Effective Elastic Coefficients of an Inhomogeneous Solids

The first special boundary value problem (SBVP) of the theory of elasticity for an inhomogeneous body is considered. The effective elasticity coefficients are found from the solution of the SBVP. They form a fourth-rank tensor, namely the tensor of effective elasticity moduli that makes it possible to express the volume average stresses via the mean deformations. It is shown that the solution of the first SBVP and hence the effective coefficients of elasticity are expressed in terms of the integrals of the Green tensor. The integrals of the Green tensor with respect to one of the variables are called the structural functions. The auxiliary equations, the solutions of which are determined by the functional dependence of the elastic characteristics on the coordinates, have been obtained for these structural functions. It is shown that in the case when the elastic moduli are periodic functions of one, two, or three coordinates, then the structural functions, far from the body boundary, are also periodic functions of the same coordinates.

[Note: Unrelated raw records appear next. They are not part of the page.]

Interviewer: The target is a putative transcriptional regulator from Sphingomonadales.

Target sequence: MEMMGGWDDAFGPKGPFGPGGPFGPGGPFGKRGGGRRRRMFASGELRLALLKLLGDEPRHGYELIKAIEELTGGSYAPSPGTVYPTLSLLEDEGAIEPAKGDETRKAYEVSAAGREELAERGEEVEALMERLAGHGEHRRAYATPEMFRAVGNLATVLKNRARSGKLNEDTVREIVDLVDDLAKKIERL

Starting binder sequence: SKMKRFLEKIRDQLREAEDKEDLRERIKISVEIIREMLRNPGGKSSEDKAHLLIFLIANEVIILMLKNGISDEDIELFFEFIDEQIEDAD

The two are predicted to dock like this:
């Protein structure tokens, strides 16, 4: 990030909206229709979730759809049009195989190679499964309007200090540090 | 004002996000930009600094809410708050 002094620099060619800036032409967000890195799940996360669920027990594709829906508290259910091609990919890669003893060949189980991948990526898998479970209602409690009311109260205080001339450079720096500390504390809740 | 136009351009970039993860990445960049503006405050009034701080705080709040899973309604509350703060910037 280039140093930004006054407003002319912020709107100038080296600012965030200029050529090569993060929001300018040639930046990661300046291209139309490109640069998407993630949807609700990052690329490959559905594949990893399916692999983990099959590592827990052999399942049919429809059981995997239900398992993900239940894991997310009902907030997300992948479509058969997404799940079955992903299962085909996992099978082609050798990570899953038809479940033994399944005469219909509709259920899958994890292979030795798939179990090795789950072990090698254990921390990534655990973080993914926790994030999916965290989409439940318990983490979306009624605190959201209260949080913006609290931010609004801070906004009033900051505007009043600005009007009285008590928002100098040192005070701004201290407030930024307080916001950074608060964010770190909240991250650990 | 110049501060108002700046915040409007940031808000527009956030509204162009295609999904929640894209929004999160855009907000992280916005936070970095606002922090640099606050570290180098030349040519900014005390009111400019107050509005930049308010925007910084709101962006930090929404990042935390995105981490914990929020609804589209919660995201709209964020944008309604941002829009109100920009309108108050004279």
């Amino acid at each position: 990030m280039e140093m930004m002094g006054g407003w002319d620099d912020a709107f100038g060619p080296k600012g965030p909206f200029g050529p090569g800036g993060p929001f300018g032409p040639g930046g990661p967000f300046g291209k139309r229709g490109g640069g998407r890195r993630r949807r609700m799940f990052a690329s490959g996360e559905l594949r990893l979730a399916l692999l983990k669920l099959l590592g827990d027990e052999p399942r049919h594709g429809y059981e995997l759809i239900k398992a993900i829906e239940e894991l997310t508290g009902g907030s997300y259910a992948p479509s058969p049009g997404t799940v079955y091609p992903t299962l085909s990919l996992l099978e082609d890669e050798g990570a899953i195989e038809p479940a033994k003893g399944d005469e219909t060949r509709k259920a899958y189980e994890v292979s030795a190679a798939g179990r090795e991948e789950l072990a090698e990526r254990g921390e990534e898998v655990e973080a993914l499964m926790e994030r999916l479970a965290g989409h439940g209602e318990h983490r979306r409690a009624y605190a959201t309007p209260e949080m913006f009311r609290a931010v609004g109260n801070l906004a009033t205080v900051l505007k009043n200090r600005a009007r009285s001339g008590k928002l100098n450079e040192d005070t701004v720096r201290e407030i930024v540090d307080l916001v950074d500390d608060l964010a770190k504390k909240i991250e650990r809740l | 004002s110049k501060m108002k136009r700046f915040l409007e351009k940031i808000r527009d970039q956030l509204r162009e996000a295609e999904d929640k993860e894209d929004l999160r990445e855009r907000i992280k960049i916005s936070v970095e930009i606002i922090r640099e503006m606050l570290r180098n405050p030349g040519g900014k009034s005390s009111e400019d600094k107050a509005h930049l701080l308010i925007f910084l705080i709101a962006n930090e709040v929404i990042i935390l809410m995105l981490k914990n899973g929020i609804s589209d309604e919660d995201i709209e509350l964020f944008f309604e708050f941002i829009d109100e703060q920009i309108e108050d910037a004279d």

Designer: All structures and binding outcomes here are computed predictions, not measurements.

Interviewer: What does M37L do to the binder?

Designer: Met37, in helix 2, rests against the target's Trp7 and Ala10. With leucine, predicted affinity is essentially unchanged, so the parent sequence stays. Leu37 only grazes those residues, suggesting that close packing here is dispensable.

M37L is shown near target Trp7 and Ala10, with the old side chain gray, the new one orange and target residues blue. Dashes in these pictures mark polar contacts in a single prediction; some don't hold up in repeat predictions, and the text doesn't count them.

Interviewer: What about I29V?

The structural functions are transformed to be equal to zero on the all body border approaching the boundary. In other words, in an inhomogeneous body with a periodic structure, it is possible to distinguish the boundary layer, which separates the regions of periodic values of structural functions from non-periodic ones. The thickness of this layer is of the order of the characteristic size of the periodicity cell. The effective tensors are found due to the structural functions. It is proved that the tensor of effective elastic moduli satisfies all the conditions of symmetry and positive definiteness. The case of an infinite plate with non-uniform thickness is considered in detail.